Based on the correlation analysis between the gut microbiota and serum metabolites, we observed a significant positive correlation between tinnitus-enriched genera (e.g., Rhodococcus, Aeromonas, and Phyllobacterium) and elevated serum metabolites in the tinnitus group. Conversely, tinnitus-depleted probiotics (e.g., Lactobacillus, Lactococcus, and Akkermansia) showed a positive correlation with tinnitus-depleted serum metabolites, some of which have been reported to possess anti-inflammatory properties. We have also discovered two bacterial modules (B6 and B22) that are enriched in tinnitus, suggesting their potential crucial roles in the development of tinnitus. PICRUSt2 allowed us to predict the representative function of tinnitus-related gut microbiota. Specifically, L-tryptophan degradation pathways and the fatty acid salvage were significantly upregulated in the tinnitus group, consistent with our metabolic analysis.

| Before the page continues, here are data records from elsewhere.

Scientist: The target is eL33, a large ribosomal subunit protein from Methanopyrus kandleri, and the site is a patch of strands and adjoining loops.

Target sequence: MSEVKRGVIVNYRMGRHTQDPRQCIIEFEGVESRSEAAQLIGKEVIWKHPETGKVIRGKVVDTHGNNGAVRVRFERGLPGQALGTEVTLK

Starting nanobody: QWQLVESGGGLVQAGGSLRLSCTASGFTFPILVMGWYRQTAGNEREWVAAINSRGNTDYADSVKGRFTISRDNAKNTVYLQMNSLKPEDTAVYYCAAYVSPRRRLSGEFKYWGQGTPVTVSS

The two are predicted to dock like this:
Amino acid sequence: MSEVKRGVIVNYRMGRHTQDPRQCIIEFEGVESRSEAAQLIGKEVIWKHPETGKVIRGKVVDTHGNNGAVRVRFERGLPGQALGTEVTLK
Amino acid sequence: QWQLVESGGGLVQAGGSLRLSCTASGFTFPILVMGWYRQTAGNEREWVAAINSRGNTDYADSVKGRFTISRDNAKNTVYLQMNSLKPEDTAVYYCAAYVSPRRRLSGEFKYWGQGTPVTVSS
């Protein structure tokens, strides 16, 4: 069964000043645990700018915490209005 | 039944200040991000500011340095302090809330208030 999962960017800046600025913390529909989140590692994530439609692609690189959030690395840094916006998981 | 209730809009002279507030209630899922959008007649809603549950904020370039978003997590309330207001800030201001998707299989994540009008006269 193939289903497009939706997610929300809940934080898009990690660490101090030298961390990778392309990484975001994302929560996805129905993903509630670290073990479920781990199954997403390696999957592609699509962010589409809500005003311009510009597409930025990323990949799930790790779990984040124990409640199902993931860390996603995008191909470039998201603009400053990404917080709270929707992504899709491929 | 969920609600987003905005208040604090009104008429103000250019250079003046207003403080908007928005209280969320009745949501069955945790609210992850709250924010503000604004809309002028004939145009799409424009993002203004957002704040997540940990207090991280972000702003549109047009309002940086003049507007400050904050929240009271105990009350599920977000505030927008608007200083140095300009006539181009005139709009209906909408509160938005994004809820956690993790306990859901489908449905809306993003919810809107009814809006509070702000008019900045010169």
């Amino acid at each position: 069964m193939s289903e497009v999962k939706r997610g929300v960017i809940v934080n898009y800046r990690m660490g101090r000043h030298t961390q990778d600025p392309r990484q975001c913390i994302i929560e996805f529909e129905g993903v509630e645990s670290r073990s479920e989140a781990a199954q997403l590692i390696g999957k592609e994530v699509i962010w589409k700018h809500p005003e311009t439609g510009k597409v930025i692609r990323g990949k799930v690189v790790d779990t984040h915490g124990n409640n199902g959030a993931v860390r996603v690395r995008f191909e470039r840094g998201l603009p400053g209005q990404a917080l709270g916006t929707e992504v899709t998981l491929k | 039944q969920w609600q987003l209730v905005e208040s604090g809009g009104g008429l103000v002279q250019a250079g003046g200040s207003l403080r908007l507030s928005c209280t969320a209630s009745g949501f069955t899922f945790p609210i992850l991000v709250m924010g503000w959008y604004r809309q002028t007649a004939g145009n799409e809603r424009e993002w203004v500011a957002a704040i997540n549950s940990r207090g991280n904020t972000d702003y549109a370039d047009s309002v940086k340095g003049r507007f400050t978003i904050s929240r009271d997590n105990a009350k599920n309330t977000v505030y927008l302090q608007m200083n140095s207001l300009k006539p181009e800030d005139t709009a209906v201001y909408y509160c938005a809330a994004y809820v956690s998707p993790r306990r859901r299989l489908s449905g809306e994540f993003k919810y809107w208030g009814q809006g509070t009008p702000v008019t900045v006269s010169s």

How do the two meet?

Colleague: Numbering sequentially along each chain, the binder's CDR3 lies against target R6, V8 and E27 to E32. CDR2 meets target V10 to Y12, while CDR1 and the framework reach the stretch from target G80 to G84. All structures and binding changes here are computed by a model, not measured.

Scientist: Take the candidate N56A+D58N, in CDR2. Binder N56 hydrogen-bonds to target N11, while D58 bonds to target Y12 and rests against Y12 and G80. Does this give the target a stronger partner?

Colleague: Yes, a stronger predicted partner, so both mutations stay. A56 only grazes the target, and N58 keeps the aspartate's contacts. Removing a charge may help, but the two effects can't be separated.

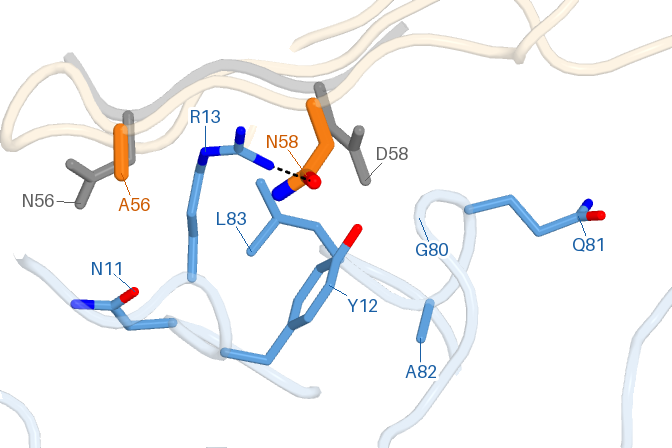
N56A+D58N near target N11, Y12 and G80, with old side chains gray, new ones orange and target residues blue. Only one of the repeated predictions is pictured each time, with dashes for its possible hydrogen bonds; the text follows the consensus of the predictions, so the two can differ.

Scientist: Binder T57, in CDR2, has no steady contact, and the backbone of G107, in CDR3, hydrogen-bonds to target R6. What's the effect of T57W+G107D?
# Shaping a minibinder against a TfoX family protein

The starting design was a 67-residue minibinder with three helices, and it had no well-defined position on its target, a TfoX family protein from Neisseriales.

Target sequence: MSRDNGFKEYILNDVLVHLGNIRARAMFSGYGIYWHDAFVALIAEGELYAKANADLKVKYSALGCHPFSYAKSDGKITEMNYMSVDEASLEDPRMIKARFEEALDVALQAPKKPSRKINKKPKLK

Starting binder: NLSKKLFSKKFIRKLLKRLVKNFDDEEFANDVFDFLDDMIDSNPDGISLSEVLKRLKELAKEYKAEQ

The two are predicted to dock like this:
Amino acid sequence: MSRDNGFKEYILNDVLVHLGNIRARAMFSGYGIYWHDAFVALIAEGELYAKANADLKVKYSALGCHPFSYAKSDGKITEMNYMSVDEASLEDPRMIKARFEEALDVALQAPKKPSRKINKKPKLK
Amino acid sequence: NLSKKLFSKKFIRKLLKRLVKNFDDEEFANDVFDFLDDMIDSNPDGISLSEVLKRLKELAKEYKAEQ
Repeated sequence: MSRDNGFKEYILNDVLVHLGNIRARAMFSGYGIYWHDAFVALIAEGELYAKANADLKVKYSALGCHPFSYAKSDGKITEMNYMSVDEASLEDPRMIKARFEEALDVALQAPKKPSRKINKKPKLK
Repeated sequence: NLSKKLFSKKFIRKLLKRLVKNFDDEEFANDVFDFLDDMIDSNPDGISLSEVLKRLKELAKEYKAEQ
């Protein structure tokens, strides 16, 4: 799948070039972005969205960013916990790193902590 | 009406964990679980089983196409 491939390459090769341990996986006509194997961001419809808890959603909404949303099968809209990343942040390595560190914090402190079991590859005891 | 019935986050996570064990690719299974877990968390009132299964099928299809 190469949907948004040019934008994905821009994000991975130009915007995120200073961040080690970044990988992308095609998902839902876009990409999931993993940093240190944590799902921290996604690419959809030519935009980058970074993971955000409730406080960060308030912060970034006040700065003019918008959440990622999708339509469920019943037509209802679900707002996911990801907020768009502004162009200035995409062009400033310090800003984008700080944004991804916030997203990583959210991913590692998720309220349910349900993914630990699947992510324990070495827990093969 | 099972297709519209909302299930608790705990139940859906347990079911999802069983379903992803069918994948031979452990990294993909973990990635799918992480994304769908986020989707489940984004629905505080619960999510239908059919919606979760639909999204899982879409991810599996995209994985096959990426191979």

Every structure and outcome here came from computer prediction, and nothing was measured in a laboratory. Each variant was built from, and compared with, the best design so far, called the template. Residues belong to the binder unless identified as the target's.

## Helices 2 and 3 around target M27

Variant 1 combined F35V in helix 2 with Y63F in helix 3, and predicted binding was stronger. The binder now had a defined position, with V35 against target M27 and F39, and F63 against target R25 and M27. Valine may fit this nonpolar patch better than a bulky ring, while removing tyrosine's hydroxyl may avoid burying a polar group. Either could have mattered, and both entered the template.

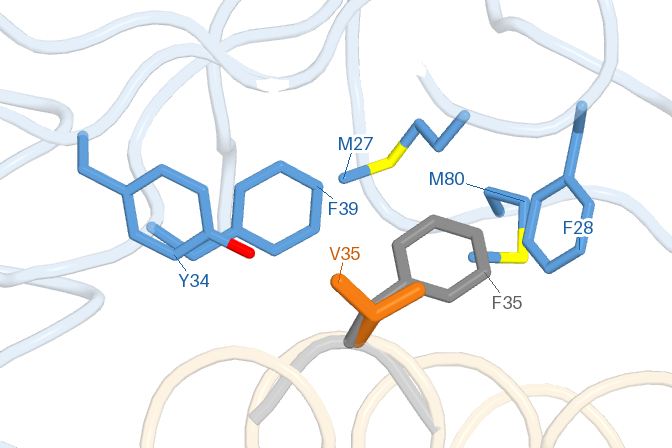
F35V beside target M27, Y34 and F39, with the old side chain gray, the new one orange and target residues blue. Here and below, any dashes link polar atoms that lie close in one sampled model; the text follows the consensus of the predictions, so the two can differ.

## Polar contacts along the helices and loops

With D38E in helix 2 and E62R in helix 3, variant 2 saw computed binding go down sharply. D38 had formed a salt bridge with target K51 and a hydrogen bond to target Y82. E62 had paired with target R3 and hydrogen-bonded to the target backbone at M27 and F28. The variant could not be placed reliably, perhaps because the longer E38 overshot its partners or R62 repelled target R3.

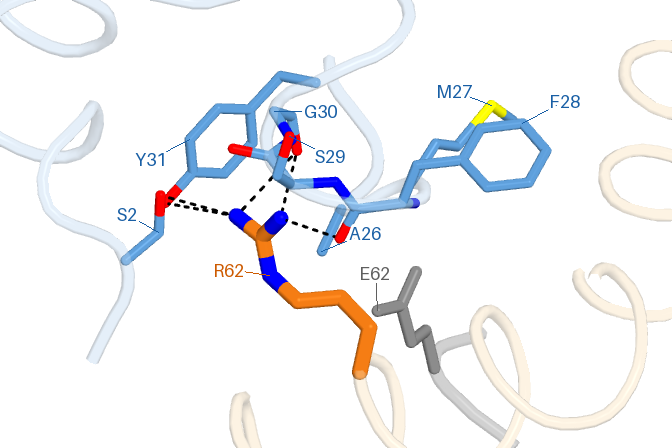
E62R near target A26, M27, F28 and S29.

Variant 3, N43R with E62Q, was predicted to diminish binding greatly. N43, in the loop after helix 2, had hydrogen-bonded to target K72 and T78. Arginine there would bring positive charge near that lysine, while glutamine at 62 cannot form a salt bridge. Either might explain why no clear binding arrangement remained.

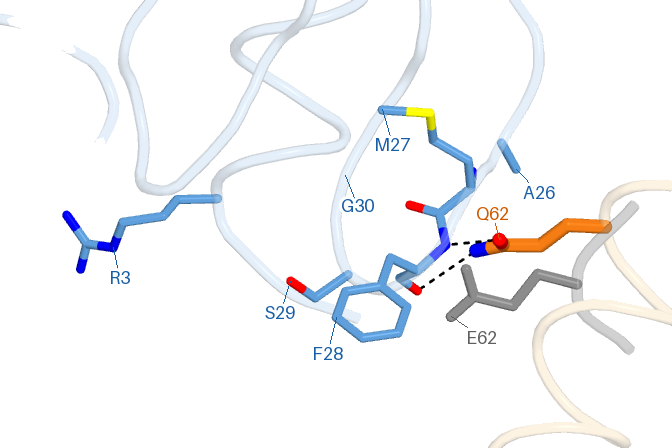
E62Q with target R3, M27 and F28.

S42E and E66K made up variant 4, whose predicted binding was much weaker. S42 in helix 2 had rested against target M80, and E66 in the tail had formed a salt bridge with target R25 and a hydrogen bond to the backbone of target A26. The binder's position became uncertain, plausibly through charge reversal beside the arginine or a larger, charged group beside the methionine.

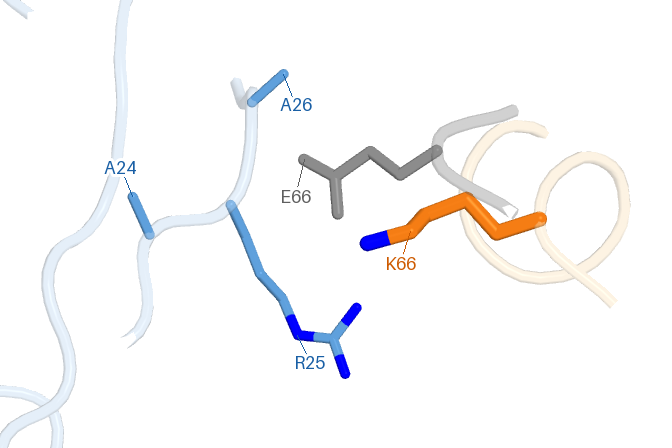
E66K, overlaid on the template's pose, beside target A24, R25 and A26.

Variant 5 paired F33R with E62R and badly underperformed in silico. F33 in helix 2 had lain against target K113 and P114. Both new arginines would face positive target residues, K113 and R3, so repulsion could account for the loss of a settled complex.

Our comprehensive multi-omics investigation provides a thorough overview of disturbances in the gut microbiota and related serum metabolites in patients with tinnitus. Based on these findings, we introduce the novel concept of the “gut-brain-ear axis” for the first time. Dysregulation of the gut microbiota leads to alterations in serum metabolites, and prolonged exposure to such a state may induce changes in auditory-related brain regions. Abnormal excitability or inflammatory damage to neurons decreases the stability of the auditory pathway and increases the susceptibility to tinnitus. Once inducible factors, such as peripheral auditory pathway damage, result in acute tinnitus, the changes mentioned above disrupt the negative feedback mechanism, and involvement of the limbic circuitry allows abnormal signals toward chronicity and emotional association. These findings first illustrated the potential involvement of the gut microbiota in the pathogenesis of tinnitus. We also provided a fresh perspective for tinnitus treatment, which may target specific gut taxa and serum metabolites mentioned in our study, supported by further functional studies.
Despite the robustness of our findings, our study has certain limitations. The relatively small sample size may have obscured the changes in the gut microbiota and serum metabolic profiles in tinnitus. Larger studies are necessary to validate our conclusions, and further functional experiments should be conducted to confirm our hypothesis about the “gut-brain-ear axis.” Furthermore, as a cross-sectional study, we only assessed microbial and metabolomic features at baseline without monitoring dynamic changes. Some potential confounding factors, such as diet, lifestyle, and social status, could influence gut microbiota composition, thus introducing bias into the correlation analysis. Additionally, the direct association between the gut microbiota and tinnitus requires validation through animal experiments, and further analysis of brain function is necessary to uncover the pathomechanisms underlying chronic tinnitus.